Input data
────
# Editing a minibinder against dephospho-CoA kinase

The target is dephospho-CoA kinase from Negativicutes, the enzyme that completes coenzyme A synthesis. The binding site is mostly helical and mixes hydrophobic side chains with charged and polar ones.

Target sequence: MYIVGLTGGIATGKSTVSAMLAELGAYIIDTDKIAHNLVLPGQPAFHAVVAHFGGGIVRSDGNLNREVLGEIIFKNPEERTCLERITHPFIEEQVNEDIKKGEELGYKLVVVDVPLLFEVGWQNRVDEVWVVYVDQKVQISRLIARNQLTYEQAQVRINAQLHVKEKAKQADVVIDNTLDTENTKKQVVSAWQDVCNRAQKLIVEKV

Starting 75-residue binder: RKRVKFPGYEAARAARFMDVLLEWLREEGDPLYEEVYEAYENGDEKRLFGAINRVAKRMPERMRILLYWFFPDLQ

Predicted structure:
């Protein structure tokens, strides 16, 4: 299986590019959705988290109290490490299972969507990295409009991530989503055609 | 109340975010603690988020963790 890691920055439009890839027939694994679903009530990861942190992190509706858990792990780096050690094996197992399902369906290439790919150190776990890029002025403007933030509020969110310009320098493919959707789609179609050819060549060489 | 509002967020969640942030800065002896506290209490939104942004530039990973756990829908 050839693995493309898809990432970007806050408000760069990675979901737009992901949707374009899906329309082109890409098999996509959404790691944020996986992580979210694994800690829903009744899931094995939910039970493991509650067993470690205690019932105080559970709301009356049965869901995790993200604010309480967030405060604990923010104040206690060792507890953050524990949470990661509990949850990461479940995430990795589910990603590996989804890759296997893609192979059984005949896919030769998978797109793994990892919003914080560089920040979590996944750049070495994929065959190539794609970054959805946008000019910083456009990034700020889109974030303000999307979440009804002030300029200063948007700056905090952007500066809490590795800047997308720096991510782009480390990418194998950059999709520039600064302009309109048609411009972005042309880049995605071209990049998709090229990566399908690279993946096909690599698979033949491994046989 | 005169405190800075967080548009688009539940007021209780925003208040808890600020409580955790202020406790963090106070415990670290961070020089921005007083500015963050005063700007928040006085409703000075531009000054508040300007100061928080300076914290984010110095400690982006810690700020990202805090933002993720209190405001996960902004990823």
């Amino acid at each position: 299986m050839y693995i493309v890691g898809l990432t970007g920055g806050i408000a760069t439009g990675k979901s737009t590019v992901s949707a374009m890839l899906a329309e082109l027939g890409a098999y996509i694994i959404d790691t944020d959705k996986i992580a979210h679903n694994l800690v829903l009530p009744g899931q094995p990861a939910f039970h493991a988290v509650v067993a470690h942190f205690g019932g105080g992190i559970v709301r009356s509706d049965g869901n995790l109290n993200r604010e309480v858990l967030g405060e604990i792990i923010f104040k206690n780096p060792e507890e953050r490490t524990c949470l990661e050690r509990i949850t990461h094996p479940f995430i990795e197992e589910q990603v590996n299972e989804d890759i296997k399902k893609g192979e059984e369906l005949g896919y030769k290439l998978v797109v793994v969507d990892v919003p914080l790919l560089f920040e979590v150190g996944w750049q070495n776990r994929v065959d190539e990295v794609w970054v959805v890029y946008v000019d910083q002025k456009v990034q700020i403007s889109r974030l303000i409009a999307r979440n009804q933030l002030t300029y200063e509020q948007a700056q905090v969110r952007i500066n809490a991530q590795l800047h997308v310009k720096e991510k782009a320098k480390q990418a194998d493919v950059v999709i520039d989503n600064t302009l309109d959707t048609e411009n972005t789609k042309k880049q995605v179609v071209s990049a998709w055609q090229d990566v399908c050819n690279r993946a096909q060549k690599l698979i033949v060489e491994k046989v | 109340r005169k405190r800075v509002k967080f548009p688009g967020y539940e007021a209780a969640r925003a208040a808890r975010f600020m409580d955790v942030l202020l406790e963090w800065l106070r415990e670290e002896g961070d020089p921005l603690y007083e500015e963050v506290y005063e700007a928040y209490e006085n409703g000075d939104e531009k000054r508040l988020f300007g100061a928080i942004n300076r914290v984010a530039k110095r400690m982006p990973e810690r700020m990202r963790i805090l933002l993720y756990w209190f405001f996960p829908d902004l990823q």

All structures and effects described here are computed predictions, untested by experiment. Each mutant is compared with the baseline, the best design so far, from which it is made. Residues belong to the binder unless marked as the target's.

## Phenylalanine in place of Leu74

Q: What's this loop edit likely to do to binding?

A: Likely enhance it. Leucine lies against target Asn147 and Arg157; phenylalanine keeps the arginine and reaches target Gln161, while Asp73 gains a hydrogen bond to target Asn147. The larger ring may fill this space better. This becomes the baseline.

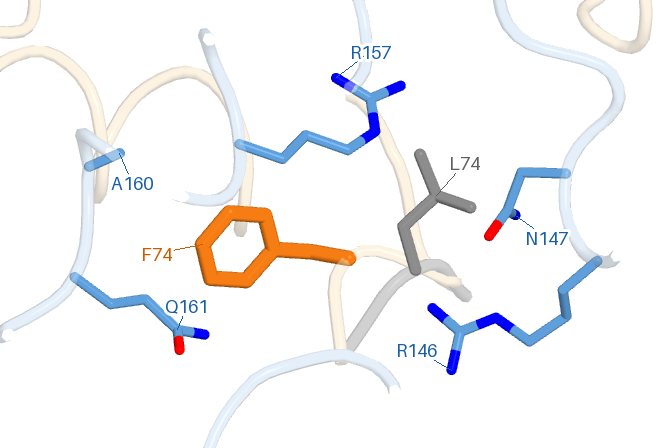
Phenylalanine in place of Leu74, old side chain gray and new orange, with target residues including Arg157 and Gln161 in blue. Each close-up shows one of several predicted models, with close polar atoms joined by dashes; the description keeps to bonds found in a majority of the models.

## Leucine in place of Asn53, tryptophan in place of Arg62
────
Exercise instructions
Reproduce every entry word for word, but omit the pictures.

Problem solution
# Editing a minibinder against dephospho-CoA kinase

The target is dephospho-CoA kinase from Negativicutes, the enzyme that completes coenzyme A synthesis. The binding site is mostly helical and mixes hydrophobic side chains with charged and polar ones.

Target sequence: MYIVGLTGGIATGKSTVSAMLAELGAYIIDTDKIAHNLVLPGQPAFHAVVAHFGGGIVRSDGNLNREVLGEIIFKNPEERTCLERITHPFIEEQVNEDIKKGEELGYKLVVVDVPLLFEVGWQNRVDEVWVVYVDQKVQISRLIARNQLTYEQAQVRINAQLHVKEKAKQADVVIDNTLDTENTKKQVVSAWQDVCNRAQKLIVEKV

Starting 75-residue binder: RKRVKFPGYEAARAARFMDVLLEWLREEGDPLYEEVYEAYENGDEKRLFGAINRVAKRMPERMRILLYWFFPDLQ

Predicted structure:
């Protein structure tokens, strides 16, 4: 299986590019959705988290109290490490299972969507990295409009991530989503055609 | 109340975010603690988020963790 890691920055439009890839027939694994679903009530990861942190992190509706858990792990780096050690094996197992399902369906290439790919150190776990890029002025403007933030509020969110310009320098493919959707789609179609050819060549060489 | 509002967020969640942030800065002896506290209490939104942004530039990973756990829908 050839693995493309898809990432970007806050408000760069990675979901737009992901949707374009899906329309082109890409098999996509959404790691944020996986992580979210694994800690829903009744899931094995939910039970493991509650067993470690205690019932105080559970709301009356049965869901995790993200604010309480967030405060604990923010104040206690060792507890953050524990949470990661509990949850990461479940995430990795589910990603590996989804890759296997893609192979059984005949896919030769998978797109793994990892919003914080560089920040979590996944750049070495994929065959190539794609970054959805946008000019910083456009990034700020889109974030303000999307979440009804002030300029200063948007700056905090952007500066809490590795800047997308720096991510782009480390990418194998950059999709520039600064302009309109048609411009972005042309880049995605071209990049998709090229990566399908690279993946096909690599698979033949491994046989 | 005169405190800075967080548009688009539940007021209780925003208040808890600020409580955790202020406790963090106070415990670290961070020089921005007083500015963050005063700007928040006085409703000075531009000054508040300007100061928080300076914290984010110095400690982006810690700020990202805090933002993720209190405001996960902004990823």
């Amino acid at each position: 299986m050839y693995i493309v890691g898809l990432t970007g920055g806050i408000a760069t439009g990675k979901s737009t590019v992901s949707a374009m890839l899906a329309e082109l027939g890409a098999y996509i694994i959404d790691t944020d959705k996986i992580a979210h679903n694994l800690v829903l009530p009744g899931q094995p990861a939910f039970h493991a988290v509650v067993a470690h942190f205690g019932g105080g992190i559970v709301r009356s509706d049965g869901n995790l109290n993200r604010e309480v858990l967030g405060e604990i792990i923010f104040k206690n780096p060792e507890e953050r490490t524990c949470l990661e050690r509990i949850t990461h094996p479940f995430i990795e197992e589910q990603v590996n299972e989804d890759i296997k399902k893609g192979e059984e369906l005949g896919y030769k290439l998978v797109v793994v969507d990892v919003p914080l790919l560089f920040e979590v150190g996944w750049q070495n776990r994929v065959d190539e990295v794609w970054v959805v890029y946008v000019d910083q002025k456009v990034q700020i403007s889109r974030l303000i409009a999307r979440n009804q933030l002030t300029y200063e509020q948007a700056q905090v969110r952007i500066n809490a991530q590795l800047h997308v310009k720096e991510k782009a320098k480390q990418a194998d493919v950059v999709i520039d989503n600064t302009l309109d959707t048609e411009n972005t789609k042309k880049q995605v179609v071209s990049a998709w055609q090229d990566v399908c050819n690279r993946a096909q060549k690599l698979i033949v060489e491994k046989v | 109340r005169k405190r800075v509002k967080f548009p688009g967020y539940e007021a209780a969640r925003a208040a808890r975010f600020m409580d955790v942030l202020l406790e963090w800065l106070r415990e670290e002896g961070d020089p921005l603690y007083e500015e963050v506290y005063e700007a928040y209490e006085n409703g000075d939104e531009k000054r508040l988020f300007g100061a928080i942004n300076r914290v984010a530039k110095r400690m982006p990973e810690r700020m990202r963790i805090l933002l993720y756990w209190f405001f996960p829908d902004l990823q």

All structures and effects described here are computed predictions, untested by experiment. Each mutant is compared with the baseline, the best design so far, from which it is made. Residues belong to the binder unless marked as the target's.

## Phenylalanine in place of Leu74

Q: What's this loop edit likely to do to binding?

A: Likely enhance it. Leucine lies against target Asn147 and Arg157; phenylalanine keeps the arginine and reaches target Gln161, while Asp73 gains a hydrogen bond to target Asn147. The larger ring may fill this space better. This becomes the baseline.

Phenylalanine in place of Leu74, old side chain gray and new orange, with target residues including Arg157 and Gln161 in blue. Each close-up shows one of several predicted models, with close polar atoms joined by dashes; the description keeps to bonds found in a majority of the models.

## Leucine in place of Asn53, tryptophan in place of Arg62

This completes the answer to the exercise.